**What to do**
A precise reproduction of every record below is needed, minus the pictures.

---

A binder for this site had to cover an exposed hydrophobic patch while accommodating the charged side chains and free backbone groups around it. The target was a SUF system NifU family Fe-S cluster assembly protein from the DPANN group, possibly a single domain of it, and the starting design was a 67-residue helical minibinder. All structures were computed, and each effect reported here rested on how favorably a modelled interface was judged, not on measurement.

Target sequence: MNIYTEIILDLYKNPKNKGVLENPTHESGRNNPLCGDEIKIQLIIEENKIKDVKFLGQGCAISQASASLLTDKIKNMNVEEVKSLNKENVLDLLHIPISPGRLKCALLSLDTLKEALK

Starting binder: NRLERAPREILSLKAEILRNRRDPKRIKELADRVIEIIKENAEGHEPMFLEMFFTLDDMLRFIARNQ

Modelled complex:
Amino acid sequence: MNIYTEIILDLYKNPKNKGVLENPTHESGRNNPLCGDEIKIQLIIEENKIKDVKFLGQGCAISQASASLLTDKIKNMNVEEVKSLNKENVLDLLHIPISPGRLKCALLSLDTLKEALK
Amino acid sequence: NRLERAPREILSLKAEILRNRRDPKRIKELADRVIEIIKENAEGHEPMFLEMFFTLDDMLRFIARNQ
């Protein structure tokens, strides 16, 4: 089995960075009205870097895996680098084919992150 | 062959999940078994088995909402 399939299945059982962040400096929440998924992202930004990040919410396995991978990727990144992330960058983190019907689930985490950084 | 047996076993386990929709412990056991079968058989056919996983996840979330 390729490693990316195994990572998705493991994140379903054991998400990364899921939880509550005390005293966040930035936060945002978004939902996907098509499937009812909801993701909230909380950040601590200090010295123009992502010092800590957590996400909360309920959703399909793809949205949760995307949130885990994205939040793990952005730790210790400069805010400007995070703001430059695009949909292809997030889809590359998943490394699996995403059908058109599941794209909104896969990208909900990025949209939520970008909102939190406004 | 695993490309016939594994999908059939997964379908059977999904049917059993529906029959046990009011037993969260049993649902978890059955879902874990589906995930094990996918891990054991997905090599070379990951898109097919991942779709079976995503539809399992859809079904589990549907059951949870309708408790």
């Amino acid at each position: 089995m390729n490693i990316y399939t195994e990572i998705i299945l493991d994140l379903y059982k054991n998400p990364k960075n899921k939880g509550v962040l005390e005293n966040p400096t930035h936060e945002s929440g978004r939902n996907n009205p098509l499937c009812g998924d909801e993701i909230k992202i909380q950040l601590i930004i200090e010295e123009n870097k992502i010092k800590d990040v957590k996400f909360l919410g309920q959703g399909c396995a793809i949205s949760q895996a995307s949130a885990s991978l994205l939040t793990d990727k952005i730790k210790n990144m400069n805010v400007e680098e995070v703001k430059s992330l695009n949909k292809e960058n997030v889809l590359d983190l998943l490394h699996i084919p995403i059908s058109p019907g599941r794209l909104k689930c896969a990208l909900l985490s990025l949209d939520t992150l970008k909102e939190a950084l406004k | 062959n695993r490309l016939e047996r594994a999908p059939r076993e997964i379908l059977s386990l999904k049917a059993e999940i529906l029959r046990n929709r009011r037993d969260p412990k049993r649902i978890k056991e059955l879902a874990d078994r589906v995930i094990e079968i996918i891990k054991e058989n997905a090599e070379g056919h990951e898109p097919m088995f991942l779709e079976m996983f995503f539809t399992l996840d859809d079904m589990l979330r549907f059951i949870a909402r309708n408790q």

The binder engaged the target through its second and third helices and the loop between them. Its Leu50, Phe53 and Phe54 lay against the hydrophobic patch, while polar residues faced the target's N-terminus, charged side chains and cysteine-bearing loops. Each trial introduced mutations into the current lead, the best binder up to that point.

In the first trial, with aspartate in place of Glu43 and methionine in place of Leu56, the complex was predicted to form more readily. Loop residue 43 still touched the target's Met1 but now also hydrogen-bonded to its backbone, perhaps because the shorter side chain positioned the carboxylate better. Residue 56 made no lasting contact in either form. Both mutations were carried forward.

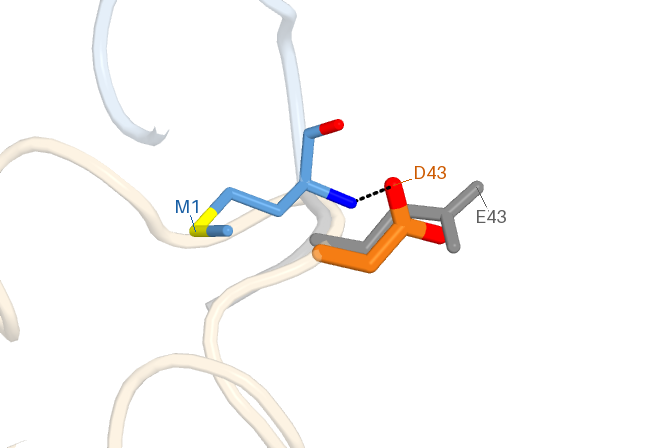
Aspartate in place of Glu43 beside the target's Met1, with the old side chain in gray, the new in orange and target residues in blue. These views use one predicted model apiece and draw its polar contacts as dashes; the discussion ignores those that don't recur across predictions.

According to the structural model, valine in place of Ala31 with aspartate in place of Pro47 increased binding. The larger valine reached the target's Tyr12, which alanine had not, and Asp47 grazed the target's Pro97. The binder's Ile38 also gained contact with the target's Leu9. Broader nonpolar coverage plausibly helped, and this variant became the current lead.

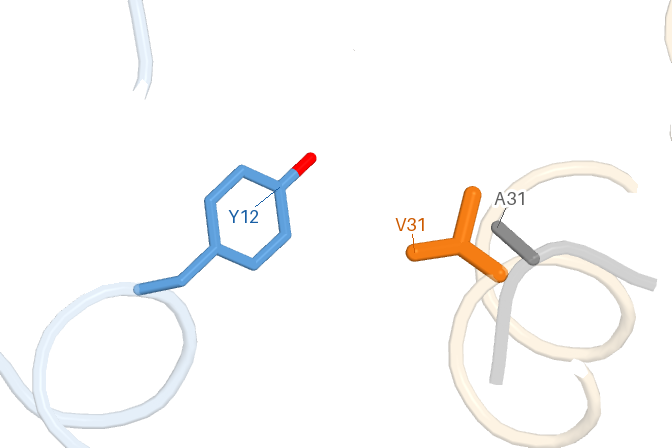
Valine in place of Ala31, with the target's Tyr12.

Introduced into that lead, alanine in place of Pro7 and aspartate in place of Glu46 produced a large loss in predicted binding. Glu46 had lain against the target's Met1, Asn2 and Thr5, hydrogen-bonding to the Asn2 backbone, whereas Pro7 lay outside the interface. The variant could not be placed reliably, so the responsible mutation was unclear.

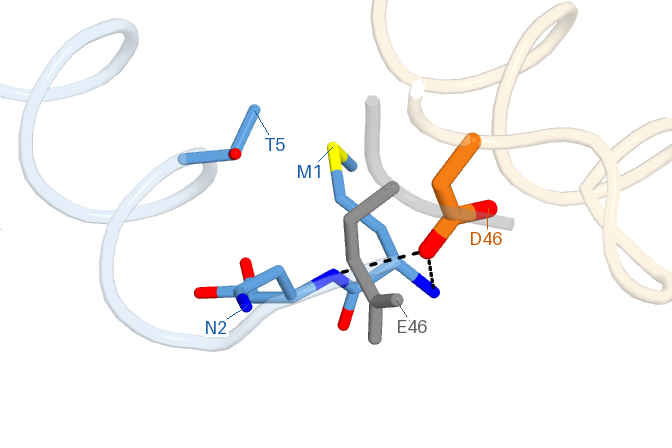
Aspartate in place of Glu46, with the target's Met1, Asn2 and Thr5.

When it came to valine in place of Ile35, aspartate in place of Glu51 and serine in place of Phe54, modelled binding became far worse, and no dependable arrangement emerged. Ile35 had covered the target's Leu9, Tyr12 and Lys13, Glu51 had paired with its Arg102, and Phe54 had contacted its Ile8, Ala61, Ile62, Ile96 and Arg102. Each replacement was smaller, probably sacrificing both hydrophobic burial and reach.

---

**Final answer**
A binder for this site had to cover an exposed hydrophobic patch while accommodating the charged side chains and free backbone groups around it. The target was a SUF system NifU family Fe-S cluster assembly protein from the DPANN group, possibly a single domain of it, and the starting design was a 67-residue helical minibinder. All structures were computed, and each effect reported here rested on how favorably a modelled interface was judged, not on measurement.

Target sequence: MNIYTEIILDLYKNPKNKGVLENPTHESGRNNPLCGDEIKIQLIIEENKIKDVKFLGQGCAISQASASLLTDKIKNMNVEEVKSLNKENVLDLLHIPISPGRLKCALLSLDTLKEALK

Starting binder: NRLERAPREILSLKAEILRNRRDPKRIKELADRVIEIIKENAEGHEPMFLEMFFTLDDMLRFIARNQ

Modelled complex:
Amino acid sequence: MNIYTEIILDLYKNPKNKGVLENPTHESGRNNPLCGDEIKIQLIIEENKIKDVKFLGQGCAISQASASLLTDKIKNMNVEEVKSLNKENVLDLLHIPISPGRLKCALLSLDTLKEALK
Amino acid sequence: NRLERAPREILSLKAEILRNRRDPKRIKELADRVIEIIKENAEGHEPMFLEMFFTLDDMLRFIARNQ
């Protein structure tokens, strides 16, 4: 089995960075009205870097895996680098084919992150 | 062959999940078994088995909402 399939299945059982962040400096929440998924992202930004990040919410396995991978990727990144992330960058983190019907689930985490950084 | 047996076993386990929709412990056991079968058989056919996983996840979330 390729490693990316195994990572998705493991994140379903054991998400990364899921939880509550005390005293966040930035936060945002978004939902996907098509499937009812909801993701909230909380950040601590200090010295123009992502010092800590957590996400909360309920959703399909793809949205949760995307949130885990994205939040793990952005730790210790400069805010400007995070703001430059695009949909292809997030889809590359998943490394699996995403059908058109599941794209909104896969990208909900990025949209939520970008909102939190406004 | 695993490309016939594994999908059939997964379908059977999904049917059993529906029959046990009011037993969260049993649902978890059955879902874990589906995930094990996918891990054991997905090599070379990951898109097919991942779709079976995503539809399992859809079904589990549907059951949870309708408790």
């Amino acid at each position: 089995m390729n490693i990316y399939t195994e990572i998705i299945l493991d994140l379903y059982k054991n998400p990364k960075n899921k939880g509550v962040l005390e005293n966040p400096t930035h936060e945002s929440g978004r939902n996907n009205p098509l499937c009812g998924d909801e993701i909230k992202i909380q950040l601590i930004i200090e010295e123009n870097k992502i010092k800590d990040v957590k996400f909360l919410g309920q959703g399909c396995a793809i949205s949760q895996a995307s949130a885990s991978l994205l939040t793990d990727k952005i730790k210790n990144m400069n805010v400007e680098e995070v703001k430059s992330l695009n949909k292809e960058n997030v889809l590359d983190l998943l490394h699996i084919p995403i059908s058109p019907g599941r794209l909104k689930c896969a990208l909900l985490s990025l949209d939520t992150l970008k909102e939190a950084l406004k | 062959n695993r490309l016939e047996r594994a999908p059939r076993e997964i379908l059977s386990l999904k049917a059993e999940i529906l029959r046990n929709r009011r037993d969260p412990k049993r649902i978890k056991e059955l879902a874990d078994r589906v995930i094990e079968i996918i891990k054991e058989n997905a090599e070379g056919h990951e898109p097919m088995f991942l779709e079976m996983f995503f539809t399992l996840d859809d079904m589990l979330r549907f059951i949870a909402r309708n408790q």

The binder engaged the target through its second and third helices and the loop between them. Its Leu50, Phe53 and Phe54 lay against the hydrophobic patch, while polar residues faced the target's N-terminus, charged side chains and cysteine-bearing loops. Each trial introduced mutations into the current lead, the best binder up to that point.

In the first trial, with aspartate in place of Glu43 and methionine in place of Leu56, the complex was predicted to form more readily. Loop residue 43 still touched the target's Met1 but now also hydrogen-bonded to its backbone, perhaps because the shorter side chain positioned the carboxylate better. Residue 56 made no lasting contact in either form. Both mutations were carried forward.

Aspartate in place of Glu43 beside the target's Met1, with the old side chain in gray, the new in orange and target residues in blue. These views use one predicted model apiece and draw its polar contacts as dashes; the discussion ignores those that don't recur across predictions.

According to the structural model, valine in place of Ala31 with aspartate in place of Pro47 increased binding. The larger valine reached the target's Tyr12, which alanine had not, and Asp47 grazed the target's Pro97. The binder's Ile38 also gained contact with the target's Leu9. Broader nonpolar coverage plausibly helped, and this variant became the current lead.

Valine in place of Ala31, with the target's Tyr12.

Introduced into that lead, alanine in place of Pro7 and aspartate in place of Glu46 produced a large loss in predicted binding. Glu46 had lain against the target's Met1, Asn2 and Thr5, hydrogen-bonding to the Asn2 backbone, whereas Pro7 lay outside the interface. The variant could not be placed reliably, so the responsible mutation was unclear.

Aspartate in place of Glu46, with the target's Met1, Asn2 and Thr5.

When it came to valine in place of Ile35, aspartate in place of Glu51 and serine in place of Phe54, modelled binding became far worse, and no dependable arrangement emerged. Ile35 had covered the target's Leu9, Tyr12 and Lys13, Glu51 had paired with its Arg102, and Phe54 had contacted its Ile8, Ala61, Ile62, Ile96 and Arg102. Each replacement was smaller, probably sacrificing both hydrophobic burial and reach.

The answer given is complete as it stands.